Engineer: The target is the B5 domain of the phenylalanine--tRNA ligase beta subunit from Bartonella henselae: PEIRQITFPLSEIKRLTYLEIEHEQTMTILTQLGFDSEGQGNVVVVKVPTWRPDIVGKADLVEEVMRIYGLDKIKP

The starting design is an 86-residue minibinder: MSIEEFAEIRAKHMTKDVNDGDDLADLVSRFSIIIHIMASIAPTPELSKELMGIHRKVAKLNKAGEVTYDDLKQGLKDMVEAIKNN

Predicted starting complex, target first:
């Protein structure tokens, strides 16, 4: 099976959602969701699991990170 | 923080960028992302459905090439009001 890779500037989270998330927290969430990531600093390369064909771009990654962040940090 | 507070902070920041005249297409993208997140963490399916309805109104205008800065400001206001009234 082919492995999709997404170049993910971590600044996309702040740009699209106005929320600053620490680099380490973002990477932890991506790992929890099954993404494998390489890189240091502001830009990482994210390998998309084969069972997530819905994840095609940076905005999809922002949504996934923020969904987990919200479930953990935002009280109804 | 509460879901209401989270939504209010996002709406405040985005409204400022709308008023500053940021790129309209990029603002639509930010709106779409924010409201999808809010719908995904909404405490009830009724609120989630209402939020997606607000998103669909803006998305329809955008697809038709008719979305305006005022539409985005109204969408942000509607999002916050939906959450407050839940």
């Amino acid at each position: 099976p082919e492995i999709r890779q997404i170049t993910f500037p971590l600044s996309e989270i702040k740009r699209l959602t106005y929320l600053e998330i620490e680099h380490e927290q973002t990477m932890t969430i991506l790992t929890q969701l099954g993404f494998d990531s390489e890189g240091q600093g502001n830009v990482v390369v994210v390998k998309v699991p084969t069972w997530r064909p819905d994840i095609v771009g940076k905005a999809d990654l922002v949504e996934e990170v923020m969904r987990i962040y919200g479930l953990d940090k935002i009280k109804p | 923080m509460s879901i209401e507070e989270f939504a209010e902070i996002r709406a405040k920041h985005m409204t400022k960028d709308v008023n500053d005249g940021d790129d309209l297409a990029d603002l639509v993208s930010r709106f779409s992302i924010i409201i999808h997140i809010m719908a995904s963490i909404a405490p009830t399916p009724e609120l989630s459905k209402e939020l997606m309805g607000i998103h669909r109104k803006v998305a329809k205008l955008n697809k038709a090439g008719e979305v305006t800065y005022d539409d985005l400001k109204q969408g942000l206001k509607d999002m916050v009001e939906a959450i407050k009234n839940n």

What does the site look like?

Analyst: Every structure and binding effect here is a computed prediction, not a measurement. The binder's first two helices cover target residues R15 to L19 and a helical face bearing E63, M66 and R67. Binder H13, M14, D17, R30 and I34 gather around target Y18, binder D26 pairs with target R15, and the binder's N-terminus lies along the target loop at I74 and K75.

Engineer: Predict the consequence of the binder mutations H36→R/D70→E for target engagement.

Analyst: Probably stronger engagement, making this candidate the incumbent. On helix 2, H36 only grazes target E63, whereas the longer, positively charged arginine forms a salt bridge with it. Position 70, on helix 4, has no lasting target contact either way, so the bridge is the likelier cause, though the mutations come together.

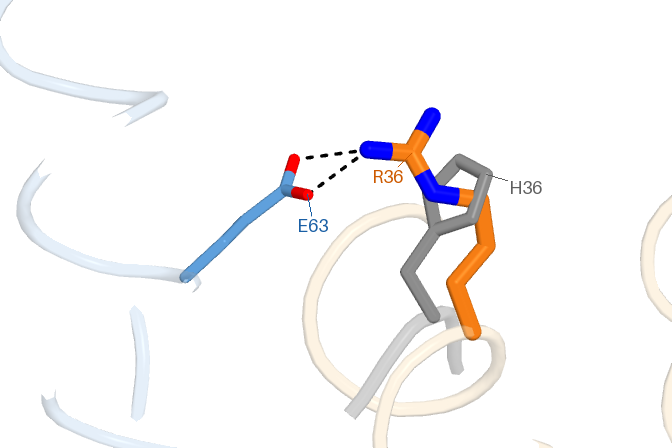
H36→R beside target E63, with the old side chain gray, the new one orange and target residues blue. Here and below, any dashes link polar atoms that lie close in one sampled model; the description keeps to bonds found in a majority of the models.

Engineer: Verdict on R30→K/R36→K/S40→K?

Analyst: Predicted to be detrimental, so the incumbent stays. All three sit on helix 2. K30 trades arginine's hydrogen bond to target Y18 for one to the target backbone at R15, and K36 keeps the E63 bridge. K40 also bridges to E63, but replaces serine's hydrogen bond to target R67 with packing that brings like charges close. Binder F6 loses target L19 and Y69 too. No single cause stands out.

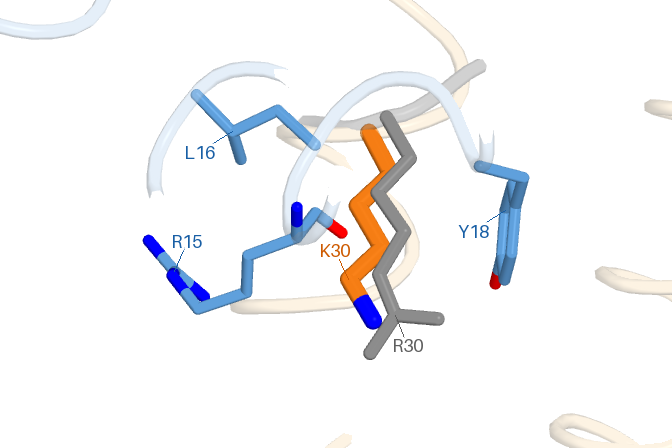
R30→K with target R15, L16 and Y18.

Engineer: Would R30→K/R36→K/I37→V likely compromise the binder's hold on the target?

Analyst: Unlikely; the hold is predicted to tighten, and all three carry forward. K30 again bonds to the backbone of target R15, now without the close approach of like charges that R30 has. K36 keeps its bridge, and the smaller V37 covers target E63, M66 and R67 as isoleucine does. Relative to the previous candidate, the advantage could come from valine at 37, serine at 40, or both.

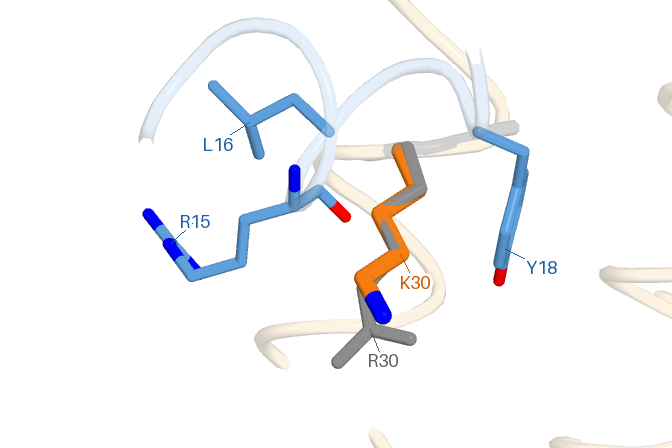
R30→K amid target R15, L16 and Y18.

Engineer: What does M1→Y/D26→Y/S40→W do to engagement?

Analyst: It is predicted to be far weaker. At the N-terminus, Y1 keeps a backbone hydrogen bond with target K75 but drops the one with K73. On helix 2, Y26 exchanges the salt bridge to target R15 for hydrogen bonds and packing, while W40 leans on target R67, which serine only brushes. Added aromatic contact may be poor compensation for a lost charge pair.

-.-.-

Exercise directions: Please report all lines in the entries where "starting" appears.

Solved exercise:
The starting design is an 86-residue minibinder: MSIEEFAEIRAKHMTKDVNDGDDLADLVSRFSIIIHIMASIAPTPELSKELMGIHRKVAKLNKAGEVTYDDLKQGLKDMVEAIKNN
Predicted starting complex, target first:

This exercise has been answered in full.